Последние встречи. Писательница Н. И. Ильина за одиннадцать лет своего знакомства с A. A. Ахматовой довольно часто встречалась с ней. Однажды Анна Андреевна поведала своей поклоннице о двух встречах с М. И. Цветаевой, которые произошли в июне 1941 года. Инициатива исходила от Марины Ивановны, которая дала свой телефон Б. Л. Пастернаку для передачи Ахматовой. Анна Андреевна рассказывала:
«Звоню. Прошу позвать ее. Слышу „Да“.
– Говорит Ахматова.
– Слушаю.
Я удивилась. Ведь она же хотела меня видеть? Но говорю:
– Как мы сделаем? Мне к вам прийти или вы ко мне придёте?
– Лучше я к вам приду.
– Тогда я позову сейчас нормального человека, чтобы он объяснил, как до нас добраться.
– А нормальный человек сможет объяснить ненормальному?
Пришла на другой день в двенадцать дня, а ушла в час ночи. Сидели в этой маленькой комнате. Сердобольные Ардовы нам еду какую-то присылали. О чём говорили? Не верю, что можно многие годы точно помнить, о чём люди говорили, не верю, когда по памяти восстанавливают. Помню, что она спросила меня:
– Как вы могли написать: „Отними и ребенка, и друга, и таинственный песенный дар…“? Разве вы не знаете, что в стихах всё сбывается?
– А как вы могли написать поэму „Молодец“? – возразила Анна Андреевна.
– Но ведь это я не о себе!
– А разве вы не знаете, что в стихах – всё о себе?
На другой день в семь утра (Цветаева вставала по парижской привычке рано) позвонила по телефону, что снова хочет меня видеть. В тот вечер я была занята, собиралась к Николаю Ивановичу Харджиеву в Марьину рощу. Марина сказала:
– Я приеду туда.
Пришла. Подарила „Поэму воздуха“, которую за ночь переписала своей рукой. Вещь сложная, кризисная. Вышли от Харджиева вместе. Она предупредила меня, что не может ездить ни в автобусах, ни в троллейбусах. Только в трамвае. Или уж пешком.

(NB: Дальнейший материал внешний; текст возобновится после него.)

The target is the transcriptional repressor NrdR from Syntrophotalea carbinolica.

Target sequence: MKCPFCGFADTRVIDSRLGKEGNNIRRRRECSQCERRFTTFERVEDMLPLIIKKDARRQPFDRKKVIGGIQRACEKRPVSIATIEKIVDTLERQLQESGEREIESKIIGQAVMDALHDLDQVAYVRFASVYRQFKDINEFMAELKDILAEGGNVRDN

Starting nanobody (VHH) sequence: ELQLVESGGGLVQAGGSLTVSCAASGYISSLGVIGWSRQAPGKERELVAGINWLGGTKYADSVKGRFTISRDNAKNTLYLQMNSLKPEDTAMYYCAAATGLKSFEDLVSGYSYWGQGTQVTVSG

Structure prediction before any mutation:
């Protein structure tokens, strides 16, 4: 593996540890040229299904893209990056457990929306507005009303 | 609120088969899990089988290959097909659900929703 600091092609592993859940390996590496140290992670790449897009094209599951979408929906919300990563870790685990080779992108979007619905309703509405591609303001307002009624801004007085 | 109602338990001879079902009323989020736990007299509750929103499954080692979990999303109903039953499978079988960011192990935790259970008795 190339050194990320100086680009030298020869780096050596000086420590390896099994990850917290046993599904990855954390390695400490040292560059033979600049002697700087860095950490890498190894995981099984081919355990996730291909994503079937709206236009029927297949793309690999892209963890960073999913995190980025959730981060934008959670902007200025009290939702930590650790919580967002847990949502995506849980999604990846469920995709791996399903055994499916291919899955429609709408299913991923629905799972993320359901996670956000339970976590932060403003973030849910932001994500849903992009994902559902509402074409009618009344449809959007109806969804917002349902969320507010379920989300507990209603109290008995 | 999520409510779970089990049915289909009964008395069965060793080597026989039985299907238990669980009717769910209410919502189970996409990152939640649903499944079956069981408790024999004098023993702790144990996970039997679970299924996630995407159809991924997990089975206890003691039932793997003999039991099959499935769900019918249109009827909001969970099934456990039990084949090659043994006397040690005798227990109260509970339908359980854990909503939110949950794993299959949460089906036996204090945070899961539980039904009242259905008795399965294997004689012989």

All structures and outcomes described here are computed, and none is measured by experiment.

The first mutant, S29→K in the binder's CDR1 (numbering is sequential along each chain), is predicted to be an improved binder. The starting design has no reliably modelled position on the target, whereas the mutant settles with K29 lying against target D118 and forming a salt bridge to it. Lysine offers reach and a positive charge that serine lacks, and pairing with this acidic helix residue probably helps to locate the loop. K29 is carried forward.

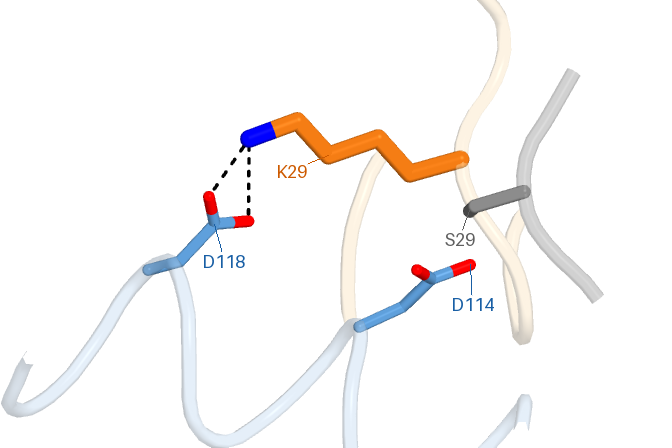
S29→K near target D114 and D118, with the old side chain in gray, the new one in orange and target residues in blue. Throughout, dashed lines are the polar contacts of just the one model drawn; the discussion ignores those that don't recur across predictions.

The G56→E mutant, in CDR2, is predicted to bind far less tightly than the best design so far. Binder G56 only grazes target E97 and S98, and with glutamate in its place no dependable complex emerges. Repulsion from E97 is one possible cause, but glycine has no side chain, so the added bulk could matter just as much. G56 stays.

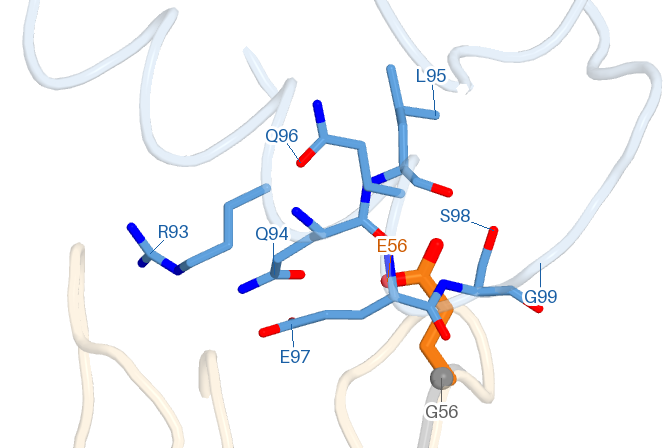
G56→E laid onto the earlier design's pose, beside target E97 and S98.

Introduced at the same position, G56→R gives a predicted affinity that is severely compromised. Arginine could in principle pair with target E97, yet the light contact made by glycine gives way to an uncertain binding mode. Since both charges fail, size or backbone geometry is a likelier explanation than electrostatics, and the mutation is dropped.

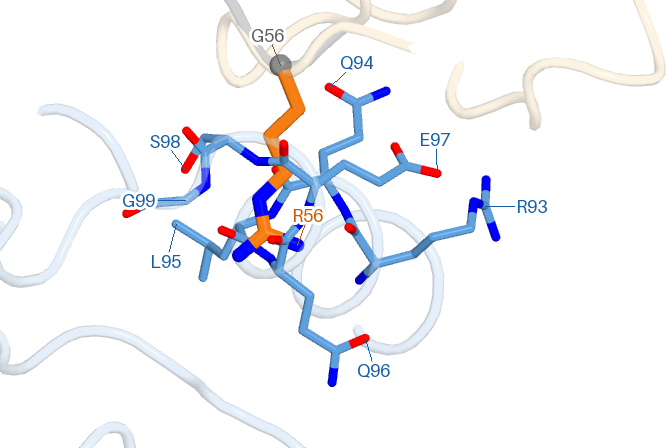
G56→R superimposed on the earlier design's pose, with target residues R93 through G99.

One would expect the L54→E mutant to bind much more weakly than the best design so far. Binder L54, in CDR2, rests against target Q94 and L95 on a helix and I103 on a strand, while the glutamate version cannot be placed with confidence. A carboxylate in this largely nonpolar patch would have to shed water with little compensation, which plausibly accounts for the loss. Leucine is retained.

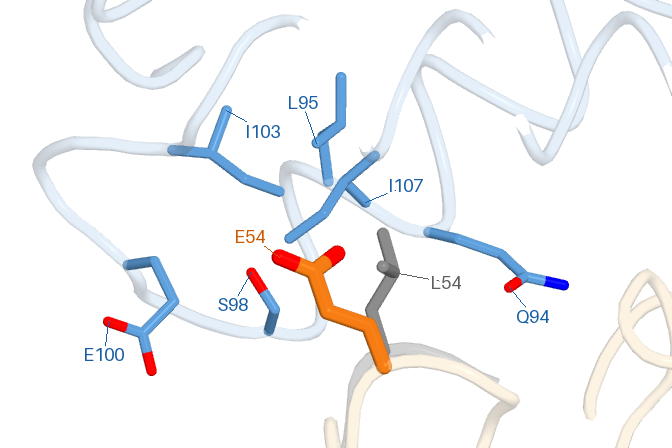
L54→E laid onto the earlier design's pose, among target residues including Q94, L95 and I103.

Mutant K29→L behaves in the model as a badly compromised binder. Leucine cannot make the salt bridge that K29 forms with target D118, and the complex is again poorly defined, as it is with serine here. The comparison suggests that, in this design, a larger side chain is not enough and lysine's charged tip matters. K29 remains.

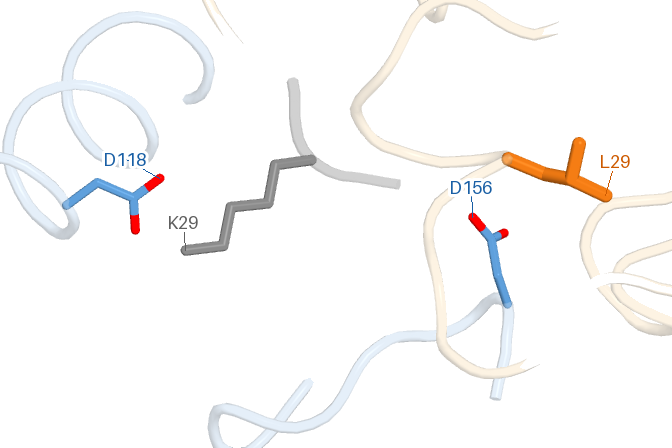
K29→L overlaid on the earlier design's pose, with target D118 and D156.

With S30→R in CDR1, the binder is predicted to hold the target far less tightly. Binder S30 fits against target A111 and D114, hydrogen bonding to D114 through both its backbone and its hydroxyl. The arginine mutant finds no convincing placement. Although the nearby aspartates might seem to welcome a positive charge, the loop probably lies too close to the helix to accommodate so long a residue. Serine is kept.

Я шла в Театр Красной Армии, где в тот вечер играла Нина Ольшевская[16]. Вечер был удивительно светлый. У театра мы расстались. Вот и вся была у меня Марина».
К рассказу Ахматовой надо, по-видимому, добавить, что в первый день встречи с Мариной Ивановной они не только разговаривали тринадцать часов.
За эти часы Цветаева прочитала ей и Ардовым «Повесть о Сонечке» и ряд стихотворений. Наверняка проходил обмен мнений об услышанном. Неслучайно же ночью Марина Ивановна переписывала для Ахматовой другую свою поэму.